- [What is being asked]
Working from the top of the records below, reproduce each line exactly, ending once you have written the line containing "Co-folded model of".
--- START ---
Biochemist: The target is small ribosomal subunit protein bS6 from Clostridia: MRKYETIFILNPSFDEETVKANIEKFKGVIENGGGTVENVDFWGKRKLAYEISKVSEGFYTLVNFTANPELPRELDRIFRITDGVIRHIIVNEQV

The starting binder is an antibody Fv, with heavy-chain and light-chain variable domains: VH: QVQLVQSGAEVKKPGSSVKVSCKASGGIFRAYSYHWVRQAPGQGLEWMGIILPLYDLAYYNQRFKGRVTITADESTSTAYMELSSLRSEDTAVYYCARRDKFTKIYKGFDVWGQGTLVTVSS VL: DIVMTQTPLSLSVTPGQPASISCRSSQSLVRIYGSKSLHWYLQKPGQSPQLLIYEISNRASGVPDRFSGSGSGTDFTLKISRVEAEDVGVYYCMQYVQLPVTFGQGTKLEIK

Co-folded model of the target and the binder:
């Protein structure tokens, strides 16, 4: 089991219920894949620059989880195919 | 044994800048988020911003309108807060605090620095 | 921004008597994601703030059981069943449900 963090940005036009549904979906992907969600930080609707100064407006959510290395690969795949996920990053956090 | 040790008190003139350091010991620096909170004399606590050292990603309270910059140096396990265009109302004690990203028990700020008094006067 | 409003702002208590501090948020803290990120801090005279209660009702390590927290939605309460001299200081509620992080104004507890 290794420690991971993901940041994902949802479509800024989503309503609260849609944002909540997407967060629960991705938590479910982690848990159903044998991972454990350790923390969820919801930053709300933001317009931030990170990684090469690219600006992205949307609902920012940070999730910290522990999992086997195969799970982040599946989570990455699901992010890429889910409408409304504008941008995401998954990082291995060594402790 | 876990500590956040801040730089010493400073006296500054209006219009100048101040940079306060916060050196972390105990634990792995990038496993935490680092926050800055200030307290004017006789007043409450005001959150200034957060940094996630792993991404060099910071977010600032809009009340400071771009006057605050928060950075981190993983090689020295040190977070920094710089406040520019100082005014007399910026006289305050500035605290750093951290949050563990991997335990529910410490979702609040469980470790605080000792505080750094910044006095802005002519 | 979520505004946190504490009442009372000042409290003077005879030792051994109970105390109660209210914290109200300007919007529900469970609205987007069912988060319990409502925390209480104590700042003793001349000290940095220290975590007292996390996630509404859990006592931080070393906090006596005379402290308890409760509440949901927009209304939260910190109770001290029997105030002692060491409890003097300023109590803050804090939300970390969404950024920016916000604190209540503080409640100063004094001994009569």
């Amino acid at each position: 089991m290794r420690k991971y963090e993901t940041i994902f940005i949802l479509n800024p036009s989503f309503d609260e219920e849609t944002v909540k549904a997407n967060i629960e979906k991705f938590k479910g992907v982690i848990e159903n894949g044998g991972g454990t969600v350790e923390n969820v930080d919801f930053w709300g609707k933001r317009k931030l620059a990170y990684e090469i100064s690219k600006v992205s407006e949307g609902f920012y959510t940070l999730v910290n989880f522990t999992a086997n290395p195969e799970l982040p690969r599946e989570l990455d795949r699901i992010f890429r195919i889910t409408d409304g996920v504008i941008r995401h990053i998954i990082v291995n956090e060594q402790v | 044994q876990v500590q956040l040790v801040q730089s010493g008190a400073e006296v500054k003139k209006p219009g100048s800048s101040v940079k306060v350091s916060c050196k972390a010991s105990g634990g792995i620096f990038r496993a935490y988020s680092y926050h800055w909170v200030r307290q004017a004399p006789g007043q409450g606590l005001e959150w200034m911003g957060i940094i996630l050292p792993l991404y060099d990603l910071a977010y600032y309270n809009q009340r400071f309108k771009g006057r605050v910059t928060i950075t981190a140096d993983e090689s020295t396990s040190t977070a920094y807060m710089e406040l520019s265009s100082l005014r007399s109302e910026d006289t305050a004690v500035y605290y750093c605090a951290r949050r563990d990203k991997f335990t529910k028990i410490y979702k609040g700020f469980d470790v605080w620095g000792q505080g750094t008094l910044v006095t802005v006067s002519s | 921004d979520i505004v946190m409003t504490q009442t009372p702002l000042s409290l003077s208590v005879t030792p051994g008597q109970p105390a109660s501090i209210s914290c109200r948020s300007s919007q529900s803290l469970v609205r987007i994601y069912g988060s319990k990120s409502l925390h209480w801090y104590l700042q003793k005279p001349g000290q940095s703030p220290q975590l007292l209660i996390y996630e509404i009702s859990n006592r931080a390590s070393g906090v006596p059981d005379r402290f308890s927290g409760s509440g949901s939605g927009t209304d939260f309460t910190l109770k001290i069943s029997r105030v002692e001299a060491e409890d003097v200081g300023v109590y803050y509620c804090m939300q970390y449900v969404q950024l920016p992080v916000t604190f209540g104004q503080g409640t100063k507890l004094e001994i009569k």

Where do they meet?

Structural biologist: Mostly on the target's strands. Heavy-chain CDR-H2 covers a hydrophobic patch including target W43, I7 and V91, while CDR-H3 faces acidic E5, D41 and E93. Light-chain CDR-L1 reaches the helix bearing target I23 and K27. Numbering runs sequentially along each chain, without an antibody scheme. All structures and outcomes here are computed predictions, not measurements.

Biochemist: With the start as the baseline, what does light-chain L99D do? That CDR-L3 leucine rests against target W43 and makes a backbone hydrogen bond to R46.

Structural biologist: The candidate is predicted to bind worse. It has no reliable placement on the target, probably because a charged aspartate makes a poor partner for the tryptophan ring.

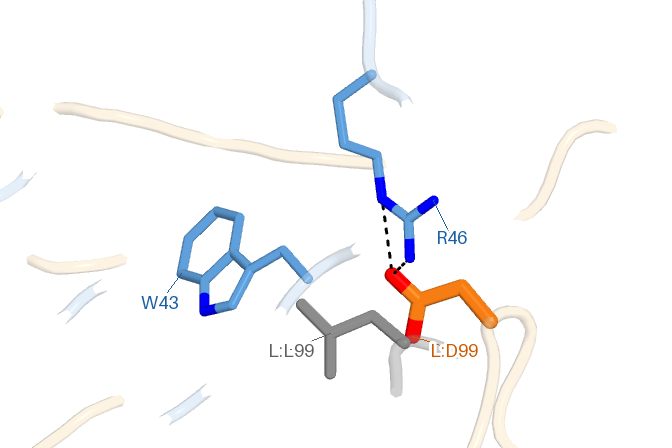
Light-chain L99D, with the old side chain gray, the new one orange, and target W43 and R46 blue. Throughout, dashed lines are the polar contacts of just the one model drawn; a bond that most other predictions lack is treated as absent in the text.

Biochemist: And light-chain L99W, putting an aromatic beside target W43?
--- END ---
- [Written response]
Biochemist: The target is small ribosomal subunit protein bS6 from Clostridia: MRKYETIFILNPSFDEETVKANIEKFKGVIENGGGTVENVDFWGKRKLAYEISKVSEGFYTLVNFTANPELPRELDRIFRITDGVIRHIIVNEQV

The starting binder is an antibody Fv, with heavy-chain and light-chain variable domains: VH: QVQLVQSGAEVKKPGSSVKVSCKASGGIFRAYSYHWVRQAPGQGLEWMGIILPLYDLAYYNQRFKGRVTITADESTSTAYMELSSLRSEDTAVYYCARRDKFTKIYKGFDVWGQGTLVTVSS VL: DIVMTQTPLSLSVTPGQPASISCRSSQSLVRIYGSKSLHWYLQKPGQSPQLLIYEISNRASGVPDRFSGSGSGTDFTLKISRVEAEDVGVYYCMQYVQLPVTFGQGTKLEIK

Co-folded model of the target and the binder:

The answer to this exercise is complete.